The word "lies" may appear in lines of the data; say how many such lines there are, with nothing beyond the number.

● ● ● ● ● ● ●

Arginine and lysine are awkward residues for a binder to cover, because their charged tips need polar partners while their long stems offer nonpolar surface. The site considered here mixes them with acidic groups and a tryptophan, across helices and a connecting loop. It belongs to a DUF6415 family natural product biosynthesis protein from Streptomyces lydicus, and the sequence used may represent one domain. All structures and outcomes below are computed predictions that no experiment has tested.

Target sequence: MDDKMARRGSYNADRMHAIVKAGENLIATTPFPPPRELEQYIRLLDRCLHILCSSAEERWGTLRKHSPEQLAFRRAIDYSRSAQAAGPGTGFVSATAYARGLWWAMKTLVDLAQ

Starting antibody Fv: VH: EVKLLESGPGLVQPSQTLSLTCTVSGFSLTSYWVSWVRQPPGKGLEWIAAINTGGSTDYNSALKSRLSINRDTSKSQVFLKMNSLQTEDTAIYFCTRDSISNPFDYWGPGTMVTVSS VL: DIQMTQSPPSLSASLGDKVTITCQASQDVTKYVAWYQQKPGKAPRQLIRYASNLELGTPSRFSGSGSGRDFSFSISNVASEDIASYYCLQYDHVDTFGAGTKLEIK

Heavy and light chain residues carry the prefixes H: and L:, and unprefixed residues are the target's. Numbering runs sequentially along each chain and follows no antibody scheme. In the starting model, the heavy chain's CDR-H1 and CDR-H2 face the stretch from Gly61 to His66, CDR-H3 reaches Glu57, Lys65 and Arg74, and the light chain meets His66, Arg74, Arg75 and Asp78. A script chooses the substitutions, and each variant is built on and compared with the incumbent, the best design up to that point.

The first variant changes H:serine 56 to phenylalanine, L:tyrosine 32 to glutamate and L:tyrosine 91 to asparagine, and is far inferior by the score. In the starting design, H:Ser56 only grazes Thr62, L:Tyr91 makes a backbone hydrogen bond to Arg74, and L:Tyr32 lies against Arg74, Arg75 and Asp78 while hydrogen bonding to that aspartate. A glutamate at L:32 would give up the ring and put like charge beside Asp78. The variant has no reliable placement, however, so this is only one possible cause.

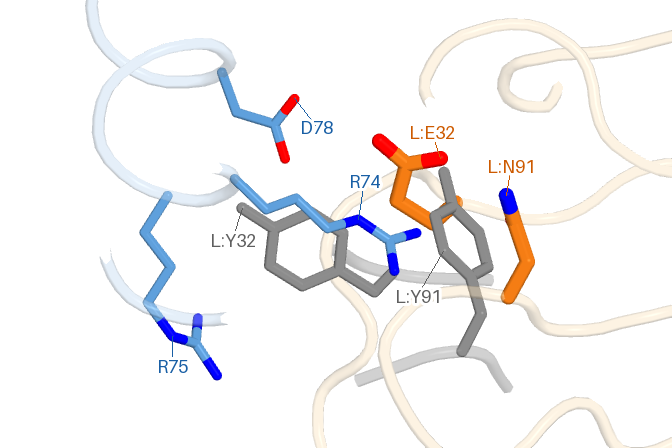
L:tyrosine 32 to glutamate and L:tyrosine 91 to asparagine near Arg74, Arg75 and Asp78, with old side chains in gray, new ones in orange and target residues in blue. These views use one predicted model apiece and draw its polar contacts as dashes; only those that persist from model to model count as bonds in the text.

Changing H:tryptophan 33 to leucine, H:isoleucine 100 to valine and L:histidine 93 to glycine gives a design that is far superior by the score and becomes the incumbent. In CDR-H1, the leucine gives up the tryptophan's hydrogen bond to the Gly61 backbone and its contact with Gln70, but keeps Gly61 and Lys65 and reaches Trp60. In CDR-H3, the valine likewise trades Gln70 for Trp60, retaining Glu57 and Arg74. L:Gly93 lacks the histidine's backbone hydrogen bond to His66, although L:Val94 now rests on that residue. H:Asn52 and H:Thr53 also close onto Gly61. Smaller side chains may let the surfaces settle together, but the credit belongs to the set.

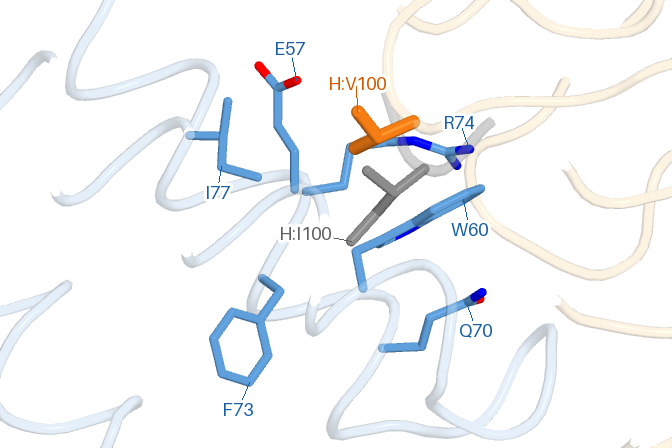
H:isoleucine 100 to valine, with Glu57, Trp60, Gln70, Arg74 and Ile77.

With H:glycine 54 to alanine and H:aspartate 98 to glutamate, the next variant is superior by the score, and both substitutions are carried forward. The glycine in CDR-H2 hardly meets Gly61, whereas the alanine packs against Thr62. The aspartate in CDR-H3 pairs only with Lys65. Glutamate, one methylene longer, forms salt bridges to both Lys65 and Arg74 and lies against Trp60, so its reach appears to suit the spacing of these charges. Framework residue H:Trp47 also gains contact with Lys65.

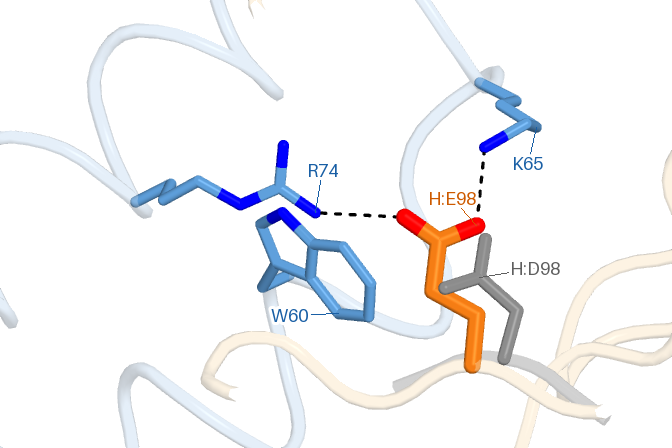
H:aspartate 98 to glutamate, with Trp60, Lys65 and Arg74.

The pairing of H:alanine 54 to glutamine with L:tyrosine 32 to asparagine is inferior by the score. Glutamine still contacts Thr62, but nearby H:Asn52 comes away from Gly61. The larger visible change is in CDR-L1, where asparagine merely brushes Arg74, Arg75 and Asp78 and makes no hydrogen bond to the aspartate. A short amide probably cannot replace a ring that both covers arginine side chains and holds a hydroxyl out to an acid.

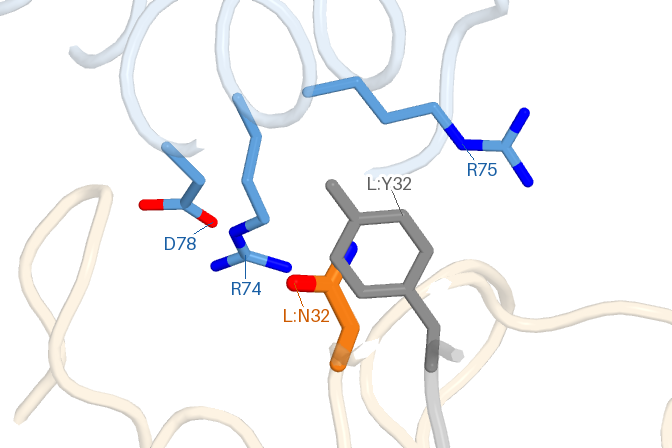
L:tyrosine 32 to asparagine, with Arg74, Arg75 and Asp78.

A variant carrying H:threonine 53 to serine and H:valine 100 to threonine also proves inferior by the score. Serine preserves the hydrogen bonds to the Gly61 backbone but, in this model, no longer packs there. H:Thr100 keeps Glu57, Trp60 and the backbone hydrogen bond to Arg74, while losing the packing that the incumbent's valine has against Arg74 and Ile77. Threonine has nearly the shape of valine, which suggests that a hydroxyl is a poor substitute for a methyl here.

● ● ● ● ● ● ●

> Task response
2